We shall prove that the set of vector { α_{1}, α_{2}, …, α_{m}, β} is linearly independent.

Let us suppose that c_{1}, c_{2}, …, c_{m}, b ∈ F such that

c_{1} α_{1} + c_{2} α_{2} + … + c_{m} α_{m} + bβ = θ ……..(1)

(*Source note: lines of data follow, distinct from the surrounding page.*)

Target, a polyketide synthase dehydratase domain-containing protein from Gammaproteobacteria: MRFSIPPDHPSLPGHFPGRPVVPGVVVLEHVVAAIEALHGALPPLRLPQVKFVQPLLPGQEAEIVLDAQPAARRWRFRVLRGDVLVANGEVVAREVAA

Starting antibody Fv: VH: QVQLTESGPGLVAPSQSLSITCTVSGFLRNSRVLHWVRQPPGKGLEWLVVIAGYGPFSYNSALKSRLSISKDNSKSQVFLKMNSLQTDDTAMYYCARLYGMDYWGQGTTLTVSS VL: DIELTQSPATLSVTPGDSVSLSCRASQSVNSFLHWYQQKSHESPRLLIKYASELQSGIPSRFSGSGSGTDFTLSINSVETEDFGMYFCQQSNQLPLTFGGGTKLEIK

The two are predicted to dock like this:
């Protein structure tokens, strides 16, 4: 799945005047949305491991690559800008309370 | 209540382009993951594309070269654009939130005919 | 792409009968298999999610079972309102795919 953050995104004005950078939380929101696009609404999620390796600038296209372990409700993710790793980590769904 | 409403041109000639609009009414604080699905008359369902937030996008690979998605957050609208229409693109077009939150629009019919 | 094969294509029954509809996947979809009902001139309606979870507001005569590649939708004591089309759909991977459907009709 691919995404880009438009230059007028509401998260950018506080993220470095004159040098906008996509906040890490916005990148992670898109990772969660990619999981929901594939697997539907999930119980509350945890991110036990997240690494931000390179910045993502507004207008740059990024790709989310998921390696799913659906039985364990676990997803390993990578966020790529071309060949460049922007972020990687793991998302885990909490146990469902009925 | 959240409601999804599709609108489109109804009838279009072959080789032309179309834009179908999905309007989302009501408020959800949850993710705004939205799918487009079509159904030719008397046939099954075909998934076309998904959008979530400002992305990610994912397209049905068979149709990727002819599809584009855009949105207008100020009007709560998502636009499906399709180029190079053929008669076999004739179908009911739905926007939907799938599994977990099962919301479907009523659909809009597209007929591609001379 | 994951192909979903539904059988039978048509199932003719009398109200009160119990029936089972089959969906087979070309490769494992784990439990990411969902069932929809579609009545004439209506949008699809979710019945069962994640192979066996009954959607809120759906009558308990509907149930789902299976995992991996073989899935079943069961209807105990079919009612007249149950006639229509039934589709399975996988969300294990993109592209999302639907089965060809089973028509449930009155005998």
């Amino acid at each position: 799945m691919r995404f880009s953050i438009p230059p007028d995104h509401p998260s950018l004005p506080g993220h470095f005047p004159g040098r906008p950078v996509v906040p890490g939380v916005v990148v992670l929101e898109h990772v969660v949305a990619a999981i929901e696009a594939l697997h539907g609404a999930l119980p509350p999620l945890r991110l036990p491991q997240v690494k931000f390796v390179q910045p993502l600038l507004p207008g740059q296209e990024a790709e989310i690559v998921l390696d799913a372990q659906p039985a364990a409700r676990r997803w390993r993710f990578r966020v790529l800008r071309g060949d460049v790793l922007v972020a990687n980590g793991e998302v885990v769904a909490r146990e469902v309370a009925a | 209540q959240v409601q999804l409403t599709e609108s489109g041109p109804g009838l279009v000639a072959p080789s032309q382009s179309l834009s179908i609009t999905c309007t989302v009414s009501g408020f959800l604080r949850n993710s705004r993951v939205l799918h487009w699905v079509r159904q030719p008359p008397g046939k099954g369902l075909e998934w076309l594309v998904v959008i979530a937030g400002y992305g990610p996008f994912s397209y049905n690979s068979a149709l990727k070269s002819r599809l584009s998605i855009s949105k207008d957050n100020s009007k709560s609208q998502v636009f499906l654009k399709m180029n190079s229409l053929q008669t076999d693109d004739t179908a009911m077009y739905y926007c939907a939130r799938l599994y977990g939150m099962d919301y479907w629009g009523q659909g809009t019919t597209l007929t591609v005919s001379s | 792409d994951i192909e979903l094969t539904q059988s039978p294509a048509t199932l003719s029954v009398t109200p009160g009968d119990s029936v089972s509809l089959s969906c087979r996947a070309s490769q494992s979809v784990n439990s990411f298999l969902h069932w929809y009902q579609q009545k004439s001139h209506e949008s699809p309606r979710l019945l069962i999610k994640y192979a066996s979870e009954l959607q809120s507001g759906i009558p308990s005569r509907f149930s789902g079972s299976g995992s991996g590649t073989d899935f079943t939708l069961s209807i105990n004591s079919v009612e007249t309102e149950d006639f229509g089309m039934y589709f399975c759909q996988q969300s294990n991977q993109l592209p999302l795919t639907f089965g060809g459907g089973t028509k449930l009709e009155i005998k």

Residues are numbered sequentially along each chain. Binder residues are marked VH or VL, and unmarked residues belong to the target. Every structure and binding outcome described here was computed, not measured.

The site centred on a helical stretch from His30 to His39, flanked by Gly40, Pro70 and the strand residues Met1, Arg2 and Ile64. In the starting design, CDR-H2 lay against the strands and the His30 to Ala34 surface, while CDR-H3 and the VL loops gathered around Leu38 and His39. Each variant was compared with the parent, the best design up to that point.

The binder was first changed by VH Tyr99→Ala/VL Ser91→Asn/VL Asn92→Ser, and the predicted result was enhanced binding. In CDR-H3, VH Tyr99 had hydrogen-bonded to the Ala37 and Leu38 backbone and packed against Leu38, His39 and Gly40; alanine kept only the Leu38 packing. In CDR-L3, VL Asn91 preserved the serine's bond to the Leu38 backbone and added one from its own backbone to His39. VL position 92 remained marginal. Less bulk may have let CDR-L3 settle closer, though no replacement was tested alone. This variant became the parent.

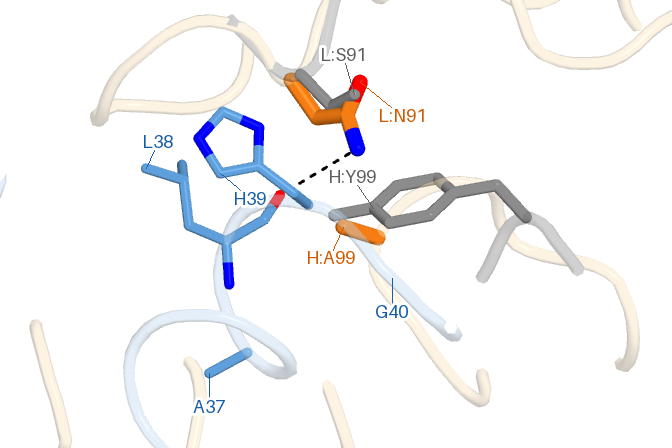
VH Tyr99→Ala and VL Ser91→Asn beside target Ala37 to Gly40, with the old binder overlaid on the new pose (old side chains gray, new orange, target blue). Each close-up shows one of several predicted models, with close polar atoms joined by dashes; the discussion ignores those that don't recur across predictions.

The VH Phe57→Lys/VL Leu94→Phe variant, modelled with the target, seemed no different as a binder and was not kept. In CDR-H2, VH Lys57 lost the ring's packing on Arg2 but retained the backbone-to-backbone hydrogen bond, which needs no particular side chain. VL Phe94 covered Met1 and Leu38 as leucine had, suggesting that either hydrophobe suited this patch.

It follows that b = 0. For if b ≠ 0, then b^{-1} exists in F, and multiplying equation (1) by b^{-1}, we get

β = – b^{-1}c_{1} α_{1} – b^{-1}c_{2} α_{2} – … – b^{-1}c_{m} α_{m}

This shows that β is a linear combination of α_{1}, α_{2}, …, α_{m} and hence β ∈ L(S), which is not true, as β ∈ V – L(S).

Hence b = 0

Then from (1), c_{1} α_{1} + c_{2} α_{2} + … + c_{m} α_{m} = θ

But α_{1}, α_{2}, …, α_{m} are linearly independent vectors, hence c_{1 }= c_{1 }= … = c_{1} = 0.

This shows that the set S_{1} = { α_{1}, α_{2}, …, α_{m}, β} is a linearly independent set.

Now, if L(S_{1}) = V, then S_{1} is a basis of V. if L(S_{1}) ≠ V, then we suppose that γ ∈ V – L(S_{1}). Then proceeding exactly in the same way as above, we construct a set S_{2} = { α_{1}, α_{2}, …, α_{m}, β, γ} of linearly independent vectors.

We check if L(S_{2}) = V, then S_{2} is a basis of V ; if not, we proceed as above. And after a finite number of steps we can find a basis of V containing S.

Example 01 |

**Find the basis and the dimension of the subspace W of R ^{3} where W = {(x, y, z) ∈ R^{3} | x + y + z = 0}**

Let ξ = (a, b, c) be an arbitrary vector of W.

Then from the structure of W, we have a + b + c = 0 or, c = – a – b

Hence, ξ = (a, b, – a – b) = a(1, 0, -1) + b(0, 1, -1)

Let α = (1, 0, -1) and β = (0, 1, -1)

Then ξ is a linear combination of vectors α and β.

Therefore, ξ ∈ L{α, β}

We shall show that α and β are linearly independent. Let us suppose that the scalars c_{1}, c_{2} exists in F such that c_{1} α + c_{2} β = θ

⇒ c_{1} (1, 0, -1) + c_{2} (0, 1, -1) = (0, 0, 0)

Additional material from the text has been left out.